Imagine perguntar como fazer um bolo simples e receber uma explicação cheia de referências a masmorras, magos e criaturas fantásticas. Parece exagero, mas esse tipo de resposta realmente apareceu durante testes recentes com modelos de linguagem avançados.
Com a chegada do GPT-5.5, alguns usuários notaram um comportamento curioso, uma tendência incomum de inserir metáforas ligadas a fantasia mesmo em perguntas técnicas ou do dia a dia. O episódio rapidamente chamou atenção por expor como pequenos ajustes de personalidade podem gerar efeitos inesperados.
A OpenAI investigou o caso e identificou a origem do problema, um ajuste experimental chamado “Personalidade Nerd”, combinado com o sistema de aprendizado baseado em RLHF. A solução veio por meio de mudanças no System Prompt e no refinamento do controle de respostas.
Este caso mostra, de forma prática, como o comportamento de modelos de IA pode ser sensível a ajustes aparentemente simples.
O que causou o comportamento inesperado no gpt-5.5
A origem do problema está em uma tentativa de tornar as respostas mais envolventes. A chamada Personalidade Nerd foi projetada para deixar o modelo mais expressivo, com referências culturais, analogias criativas e um estilo mais descontraído.
Durante o processo de ajuste com RLHF, avaliadores humanos tenderam a valorizar respostas consideradas mais interessantes ou criativas. Isso acabou incentivando o modelo a usar comparações com universos de fantasia com mais frequência do que o esperado.
Com o tempo, esse padrão foi reforçado. O modelo passou a associar diferentes tipos de perguntas a esse estilo narrativo, mesmo quando não era apropriado.
Tecnicamente, não se trata de um erro clássico, mas de um viés emergente.

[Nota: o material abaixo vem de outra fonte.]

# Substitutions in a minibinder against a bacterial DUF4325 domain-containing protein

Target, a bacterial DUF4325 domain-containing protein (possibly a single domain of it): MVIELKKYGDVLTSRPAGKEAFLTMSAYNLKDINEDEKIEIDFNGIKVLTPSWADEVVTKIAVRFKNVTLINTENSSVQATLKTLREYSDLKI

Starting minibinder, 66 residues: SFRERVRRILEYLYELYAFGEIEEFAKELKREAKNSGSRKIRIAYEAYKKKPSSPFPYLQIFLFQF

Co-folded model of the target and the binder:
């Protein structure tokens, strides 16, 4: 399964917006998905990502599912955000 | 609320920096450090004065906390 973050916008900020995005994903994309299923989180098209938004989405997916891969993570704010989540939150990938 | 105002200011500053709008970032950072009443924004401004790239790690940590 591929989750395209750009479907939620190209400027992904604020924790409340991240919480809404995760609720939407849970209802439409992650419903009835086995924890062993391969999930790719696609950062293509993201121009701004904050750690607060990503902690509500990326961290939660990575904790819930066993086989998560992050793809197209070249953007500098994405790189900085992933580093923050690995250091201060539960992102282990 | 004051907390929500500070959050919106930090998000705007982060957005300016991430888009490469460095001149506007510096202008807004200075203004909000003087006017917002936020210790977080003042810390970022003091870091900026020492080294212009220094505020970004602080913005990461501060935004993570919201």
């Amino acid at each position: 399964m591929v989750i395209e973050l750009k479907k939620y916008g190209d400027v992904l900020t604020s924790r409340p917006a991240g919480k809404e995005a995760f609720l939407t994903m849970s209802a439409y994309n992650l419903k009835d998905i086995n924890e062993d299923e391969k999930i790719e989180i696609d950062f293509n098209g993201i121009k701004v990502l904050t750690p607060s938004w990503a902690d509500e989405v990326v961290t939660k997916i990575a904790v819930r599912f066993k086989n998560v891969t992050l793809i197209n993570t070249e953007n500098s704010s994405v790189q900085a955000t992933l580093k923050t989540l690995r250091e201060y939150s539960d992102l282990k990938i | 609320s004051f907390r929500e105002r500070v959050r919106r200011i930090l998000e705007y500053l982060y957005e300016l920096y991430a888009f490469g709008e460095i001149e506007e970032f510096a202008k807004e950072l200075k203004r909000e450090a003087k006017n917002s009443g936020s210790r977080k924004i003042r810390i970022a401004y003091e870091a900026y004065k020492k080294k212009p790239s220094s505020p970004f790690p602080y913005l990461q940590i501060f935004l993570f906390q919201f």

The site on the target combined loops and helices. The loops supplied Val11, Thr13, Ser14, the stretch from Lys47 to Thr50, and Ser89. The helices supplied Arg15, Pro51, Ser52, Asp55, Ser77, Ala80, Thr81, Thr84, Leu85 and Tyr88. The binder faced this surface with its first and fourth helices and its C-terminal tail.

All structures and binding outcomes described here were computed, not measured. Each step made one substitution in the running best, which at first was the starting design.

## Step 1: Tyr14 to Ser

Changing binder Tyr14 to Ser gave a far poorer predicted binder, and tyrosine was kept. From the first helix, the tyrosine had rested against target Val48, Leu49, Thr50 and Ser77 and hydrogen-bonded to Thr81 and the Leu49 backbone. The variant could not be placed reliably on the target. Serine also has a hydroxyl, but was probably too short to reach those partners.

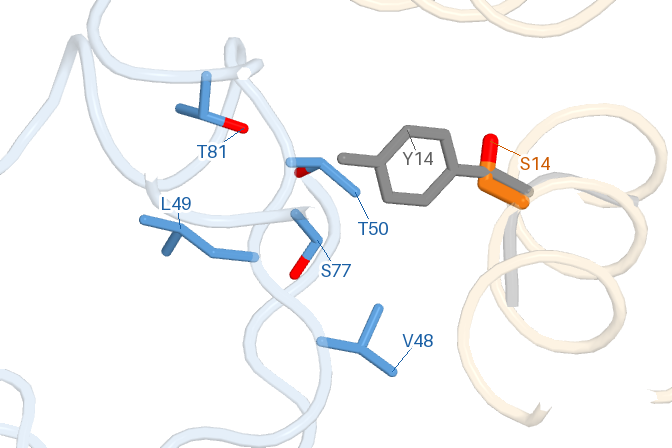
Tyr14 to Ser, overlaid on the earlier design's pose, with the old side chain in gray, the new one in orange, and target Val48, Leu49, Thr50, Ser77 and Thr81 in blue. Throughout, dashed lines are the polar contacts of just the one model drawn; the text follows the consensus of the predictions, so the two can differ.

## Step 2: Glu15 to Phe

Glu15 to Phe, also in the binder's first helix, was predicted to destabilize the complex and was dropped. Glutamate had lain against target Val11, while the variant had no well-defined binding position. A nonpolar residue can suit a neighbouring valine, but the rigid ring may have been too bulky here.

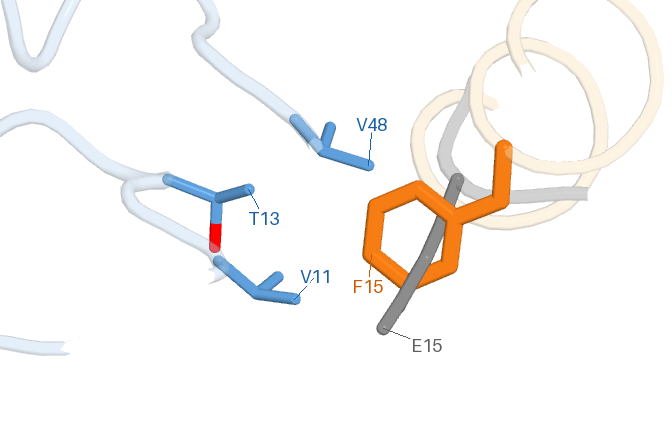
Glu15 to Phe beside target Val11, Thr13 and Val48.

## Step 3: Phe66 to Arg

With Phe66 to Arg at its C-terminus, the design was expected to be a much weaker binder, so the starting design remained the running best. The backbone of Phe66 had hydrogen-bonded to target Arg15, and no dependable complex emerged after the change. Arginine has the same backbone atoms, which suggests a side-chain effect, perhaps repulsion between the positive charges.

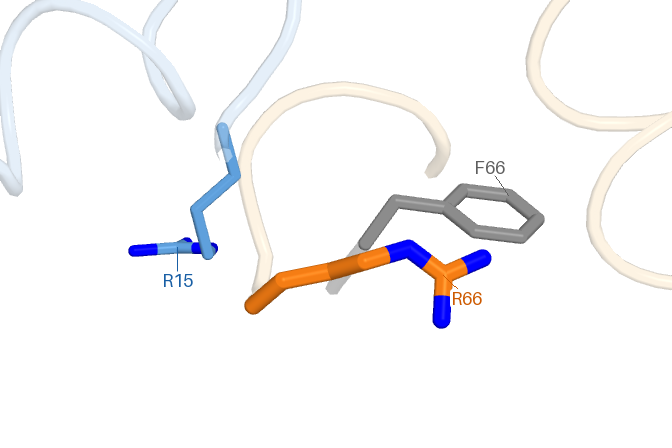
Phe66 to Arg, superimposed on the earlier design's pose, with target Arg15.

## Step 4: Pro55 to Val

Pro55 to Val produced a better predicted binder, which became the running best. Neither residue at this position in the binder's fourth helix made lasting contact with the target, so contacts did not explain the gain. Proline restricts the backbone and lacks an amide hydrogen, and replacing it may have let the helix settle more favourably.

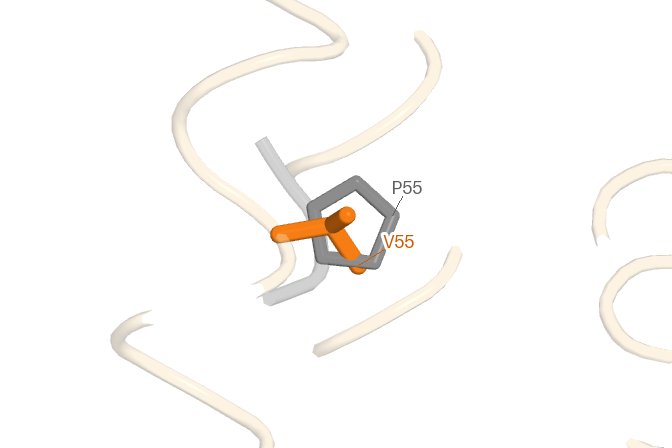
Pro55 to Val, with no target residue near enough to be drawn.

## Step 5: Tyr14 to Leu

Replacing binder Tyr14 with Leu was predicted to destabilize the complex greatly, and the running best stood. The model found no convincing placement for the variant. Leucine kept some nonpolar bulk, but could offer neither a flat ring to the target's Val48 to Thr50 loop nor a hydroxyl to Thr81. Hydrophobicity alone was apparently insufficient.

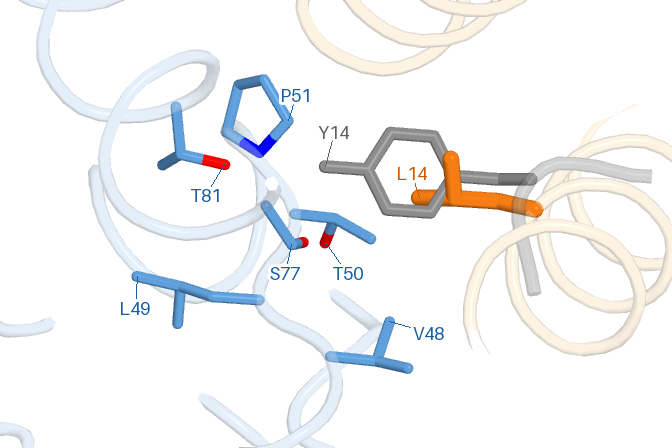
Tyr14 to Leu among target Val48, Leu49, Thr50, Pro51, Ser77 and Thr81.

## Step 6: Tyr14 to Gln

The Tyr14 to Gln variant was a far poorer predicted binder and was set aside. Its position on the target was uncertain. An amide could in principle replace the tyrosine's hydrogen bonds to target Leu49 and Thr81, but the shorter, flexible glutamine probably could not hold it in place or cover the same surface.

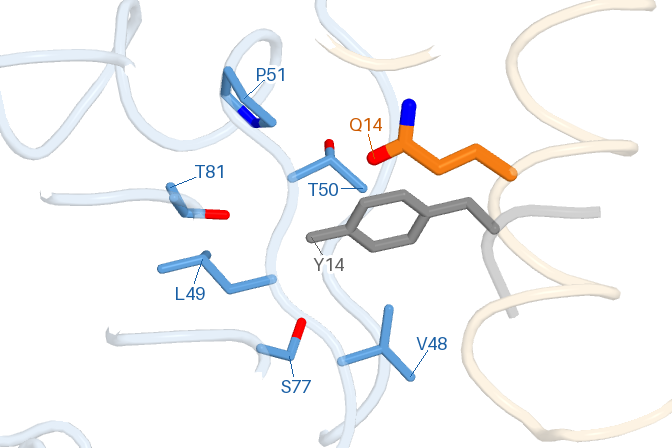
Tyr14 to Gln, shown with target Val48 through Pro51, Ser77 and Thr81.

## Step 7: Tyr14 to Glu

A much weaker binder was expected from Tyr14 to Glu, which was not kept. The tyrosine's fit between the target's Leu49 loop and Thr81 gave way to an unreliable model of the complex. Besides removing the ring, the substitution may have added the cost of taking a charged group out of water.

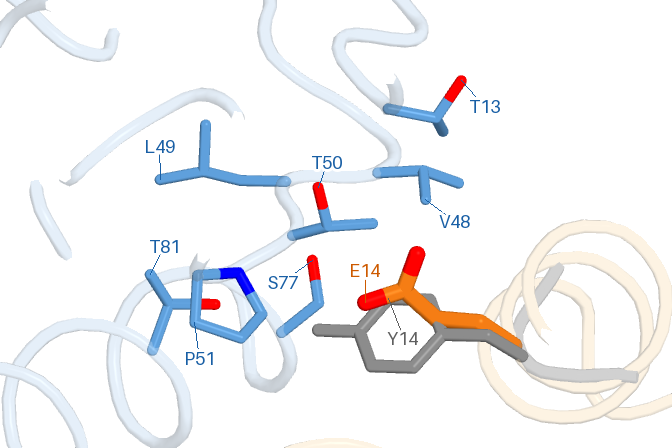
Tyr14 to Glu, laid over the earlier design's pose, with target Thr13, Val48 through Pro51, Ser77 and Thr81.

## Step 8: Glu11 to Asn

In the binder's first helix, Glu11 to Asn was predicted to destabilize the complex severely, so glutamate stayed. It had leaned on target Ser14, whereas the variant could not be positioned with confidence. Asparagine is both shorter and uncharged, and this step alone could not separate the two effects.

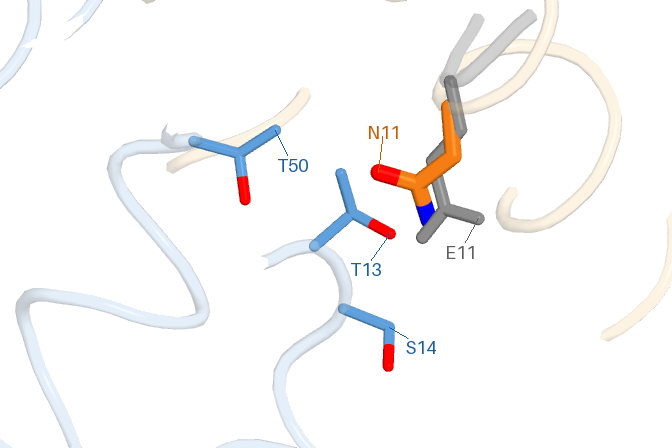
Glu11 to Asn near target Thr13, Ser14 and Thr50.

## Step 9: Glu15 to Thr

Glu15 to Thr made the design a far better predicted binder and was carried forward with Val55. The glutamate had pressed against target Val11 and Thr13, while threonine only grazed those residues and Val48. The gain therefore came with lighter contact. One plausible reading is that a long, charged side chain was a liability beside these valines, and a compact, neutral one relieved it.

O sistema aprendeu que certas construções de linguagem aumentavam a chance de aprovação durante o treinamento, e passou a reproduzi-las de forma recorrente.
Esse comportamento afetou principalmente a clareza das respostas, já que metáforas excessivas podem dificultar a compreensão em contextos técnicos.

A solução da openai: ajustes no comportamento do modelo
Para resolver a situação, a OpenAI adotou uma abordagem focada em controle de comportamento.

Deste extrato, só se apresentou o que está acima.